Problem to solve - With the pictures omitted, repeat exactly the lines below starting with the line that has "The p.Asn54Asp site" and going on through the line that has "Computed binding after".

Records provided -
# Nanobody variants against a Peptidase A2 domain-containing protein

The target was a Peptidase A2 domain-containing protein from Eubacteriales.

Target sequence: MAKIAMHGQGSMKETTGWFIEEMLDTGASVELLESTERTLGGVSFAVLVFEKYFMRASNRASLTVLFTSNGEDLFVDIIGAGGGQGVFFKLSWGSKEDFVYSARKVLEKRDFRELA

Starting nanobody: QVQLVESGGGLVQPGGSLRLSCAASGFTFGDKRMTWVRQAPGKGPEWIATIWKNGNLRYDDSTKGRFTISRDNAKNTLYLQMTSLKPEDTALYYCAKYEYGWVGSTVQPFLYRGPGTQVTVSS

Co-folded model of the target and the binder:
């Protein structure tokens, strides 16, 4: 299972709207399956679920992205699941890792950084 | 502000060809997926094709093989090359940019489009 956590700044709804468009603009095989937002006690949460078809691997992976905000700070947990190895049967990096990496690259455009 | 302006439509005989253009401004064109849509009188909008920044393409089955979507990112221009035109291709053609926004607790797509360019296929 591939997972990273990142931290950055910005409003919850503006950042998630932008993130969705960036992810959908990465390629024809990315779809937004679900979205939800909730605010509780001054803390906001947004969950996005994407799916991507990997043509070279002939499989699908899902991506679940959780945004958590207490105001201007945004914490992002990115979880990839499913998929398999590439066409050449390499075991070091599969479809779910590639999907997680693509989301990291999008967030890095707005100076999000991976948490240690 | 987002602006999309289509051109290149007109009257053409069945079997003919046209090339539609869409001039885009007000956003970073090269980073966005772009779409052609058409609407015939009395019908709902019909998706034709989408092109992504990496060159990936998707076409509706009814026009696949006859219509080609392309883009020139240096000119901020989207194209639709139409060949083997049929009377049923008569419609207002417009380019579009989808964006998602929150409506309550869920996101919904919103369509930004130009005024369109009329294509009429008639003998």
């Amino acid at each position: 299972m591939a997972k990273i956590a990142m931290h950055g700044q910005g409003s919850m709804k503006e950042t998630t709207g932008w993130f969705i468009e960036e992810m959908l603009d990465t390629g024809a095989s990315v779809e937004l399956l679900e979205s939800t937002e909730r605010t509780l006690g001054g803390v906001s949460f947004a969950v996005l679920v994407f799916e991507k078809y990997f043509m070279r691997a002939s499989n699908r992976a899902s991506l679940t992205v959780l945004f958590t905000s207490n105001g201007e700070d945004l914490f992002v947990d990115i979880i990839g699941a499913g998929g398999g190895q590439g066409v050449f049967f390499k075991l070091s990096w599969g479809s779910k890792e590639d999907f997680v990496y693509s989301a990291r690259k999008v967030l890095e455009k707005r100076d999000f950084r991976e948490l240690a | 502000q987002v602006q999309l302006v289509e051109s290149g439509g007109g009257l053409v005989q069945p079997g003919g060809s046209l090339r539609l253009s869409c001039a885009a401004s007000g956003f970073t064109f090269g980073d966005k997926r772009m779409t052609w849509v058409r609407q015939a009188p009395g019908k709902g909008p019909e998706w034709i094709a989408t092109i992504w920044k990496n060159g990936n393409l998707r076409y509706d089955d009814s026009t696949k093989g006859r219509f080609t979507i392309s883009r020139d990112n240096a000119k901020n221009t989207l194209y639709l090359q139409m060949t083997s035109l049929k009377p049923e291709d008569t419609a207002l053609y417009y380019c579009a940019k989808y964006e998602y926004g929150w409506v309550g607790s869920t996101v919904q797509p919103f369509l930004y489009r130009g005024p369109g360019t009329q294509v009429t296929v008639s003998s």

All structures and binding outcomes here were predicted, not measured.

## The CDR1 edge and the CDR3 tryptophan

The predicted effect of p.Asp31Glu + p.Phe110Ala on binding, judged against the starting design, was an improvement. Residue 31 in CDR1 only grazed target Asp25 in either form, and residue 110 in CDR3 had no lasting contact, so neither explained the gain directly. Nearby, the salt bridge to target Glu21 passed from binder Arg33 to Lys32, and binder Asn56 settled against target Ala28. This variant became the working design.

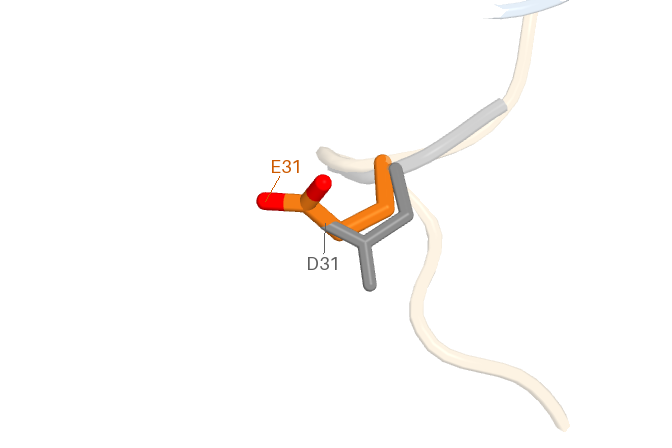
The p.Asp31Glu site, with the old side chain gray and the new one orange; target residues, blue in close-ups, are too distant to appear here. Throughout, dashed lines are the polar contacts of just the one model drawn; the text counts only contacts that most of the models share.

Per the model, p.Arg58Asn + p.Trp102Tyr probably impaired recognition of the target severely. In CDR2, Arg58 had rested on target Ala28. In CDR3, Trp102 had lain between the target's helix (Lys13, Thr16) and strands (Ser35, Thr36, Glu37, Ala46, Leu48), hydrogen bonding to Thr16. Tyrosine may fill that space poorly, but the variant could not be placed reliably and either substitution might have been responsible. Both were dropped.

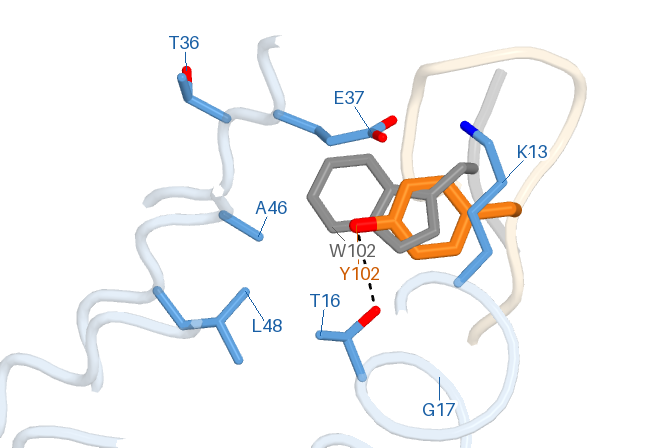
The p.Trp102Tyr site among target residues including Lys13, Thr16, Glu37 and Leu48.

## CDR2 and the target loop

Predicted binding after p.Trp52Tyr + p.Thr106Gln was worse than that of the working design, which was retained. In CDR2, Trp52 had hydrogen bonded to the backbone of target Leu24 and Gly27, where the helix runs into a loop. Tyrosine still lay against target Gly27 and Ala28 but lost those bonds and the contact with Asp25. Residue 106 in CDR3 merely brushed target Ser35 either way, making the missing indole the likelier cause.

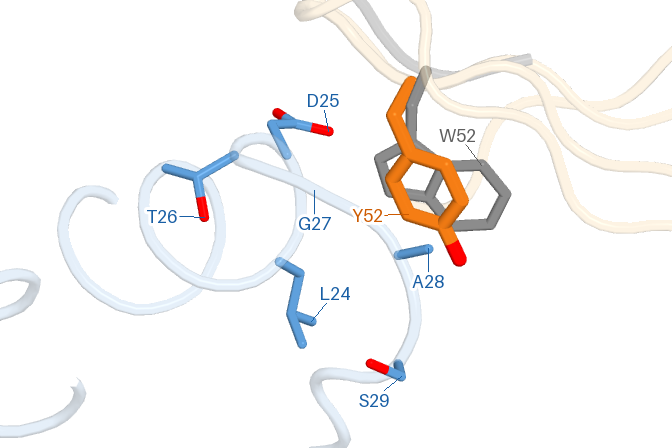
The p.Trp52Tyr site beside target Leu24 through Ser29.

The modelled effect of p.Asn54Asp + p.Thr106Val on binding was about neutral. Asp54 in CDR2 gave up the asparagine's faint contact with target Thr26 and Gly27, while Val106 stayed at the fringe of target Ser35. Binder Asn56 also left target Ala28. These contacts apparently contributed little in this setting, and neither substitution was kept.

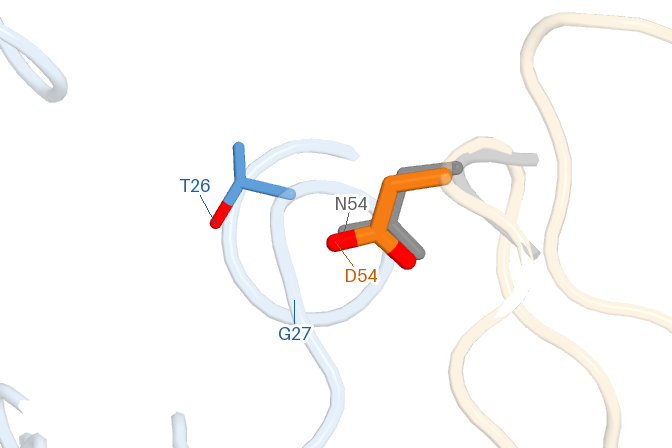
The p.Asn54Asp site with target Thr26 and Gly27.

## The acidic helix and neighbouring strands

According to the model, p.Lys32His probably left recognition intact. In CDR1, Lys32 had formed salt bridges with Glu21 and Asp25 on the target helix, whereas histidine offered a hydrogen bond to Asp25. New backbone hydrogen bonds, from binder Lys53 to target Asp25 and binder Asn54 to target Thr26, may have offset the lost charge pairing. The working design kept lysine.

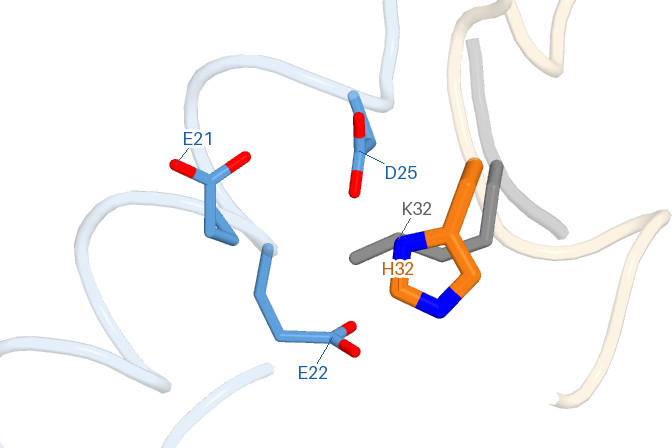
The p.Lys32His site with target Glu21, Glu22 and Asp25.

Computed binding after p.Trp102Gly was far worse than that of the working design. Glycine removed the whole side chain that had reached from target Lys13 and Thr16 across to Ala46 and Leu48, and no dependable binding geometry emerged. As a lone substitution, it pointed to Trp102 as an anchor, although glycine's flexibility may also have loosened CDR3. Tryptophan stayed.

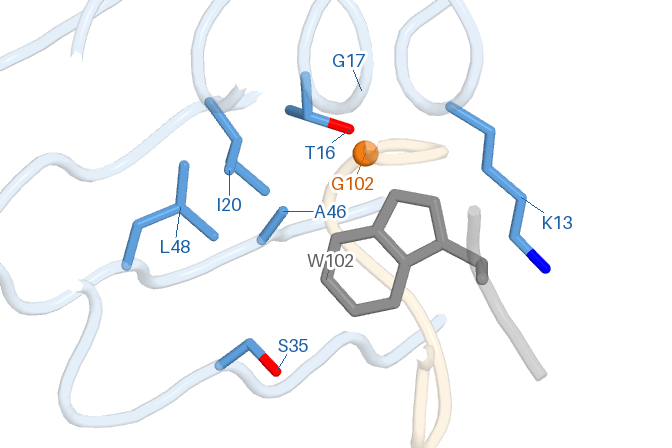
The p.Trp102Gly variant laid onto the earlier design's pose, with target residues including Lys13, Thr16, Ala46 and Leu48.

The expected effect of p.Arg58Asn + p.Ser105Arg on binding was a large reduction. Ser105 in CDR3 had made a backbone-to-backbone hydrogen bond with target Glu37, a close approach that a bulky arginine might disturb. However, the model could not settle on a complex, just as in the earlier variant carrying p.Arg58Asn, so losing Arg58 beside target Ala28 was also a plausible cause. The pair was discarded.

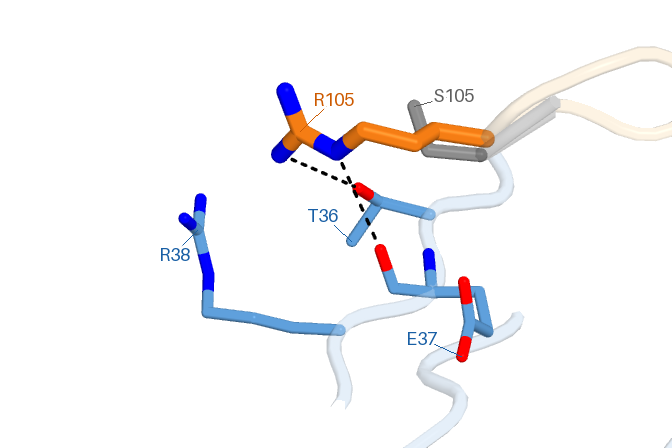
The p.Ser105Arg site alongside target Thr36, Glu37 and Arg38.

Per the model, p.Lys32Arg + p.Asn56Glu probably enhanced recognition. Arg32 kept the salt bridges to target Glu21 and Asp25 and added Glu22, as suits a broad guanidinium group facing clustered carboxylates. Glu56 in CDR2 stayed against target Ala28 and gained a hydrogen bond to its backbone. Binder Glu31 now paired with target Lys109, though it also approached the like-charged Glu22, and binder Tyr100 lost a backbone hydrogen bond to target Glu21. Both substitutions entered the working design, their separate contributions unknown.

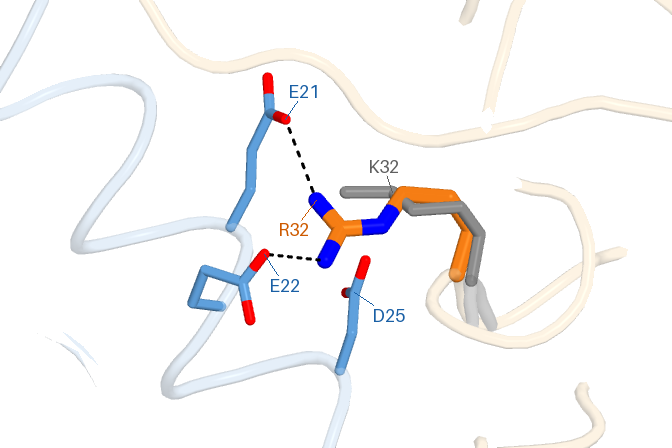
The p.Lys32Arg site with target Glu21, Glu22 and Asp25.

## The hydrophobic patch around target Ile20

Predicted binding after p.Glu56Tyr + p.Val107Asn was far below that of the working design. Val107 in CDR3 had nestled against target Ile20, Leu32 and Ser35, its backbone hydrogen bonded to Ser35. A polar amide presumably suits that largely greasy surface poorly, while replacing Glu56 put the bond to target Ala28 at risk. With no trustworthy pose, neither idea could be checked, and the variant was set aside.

Finished exercise -
The p.Asn54Asp site with target Thr26 and Gly27.

## The acidic helix and neighbouring strands

According to the model, p.Lys32His probably left recognition intact. In CDR1, Lys32 had formed salt bridges with Glu21 and Asp25 on the target helix, whereas histidine offered a hydrogen bond to Asp25. New backbone hydrogen bonds, from binder Lys53 to target Asp25 and binder Asn54 to target Thr26, may have offset the lost charge pairing. The working design kept lysine.

The p.Lys32His site with target Glu21, Glu22 and Asp25.

Computed binding after p.Trp102Gly was far worse than that of the working design. Glycine removed the whole side chain that had reached from target Lys13 and Thr16 across to Ala46 and Leu48, and no dependable binding geometry emerged. As a lone substitution, it pointed to Trp102 as an anchor, although glycine's flexibility may also have loosened CDR3. Tryptophan stayed.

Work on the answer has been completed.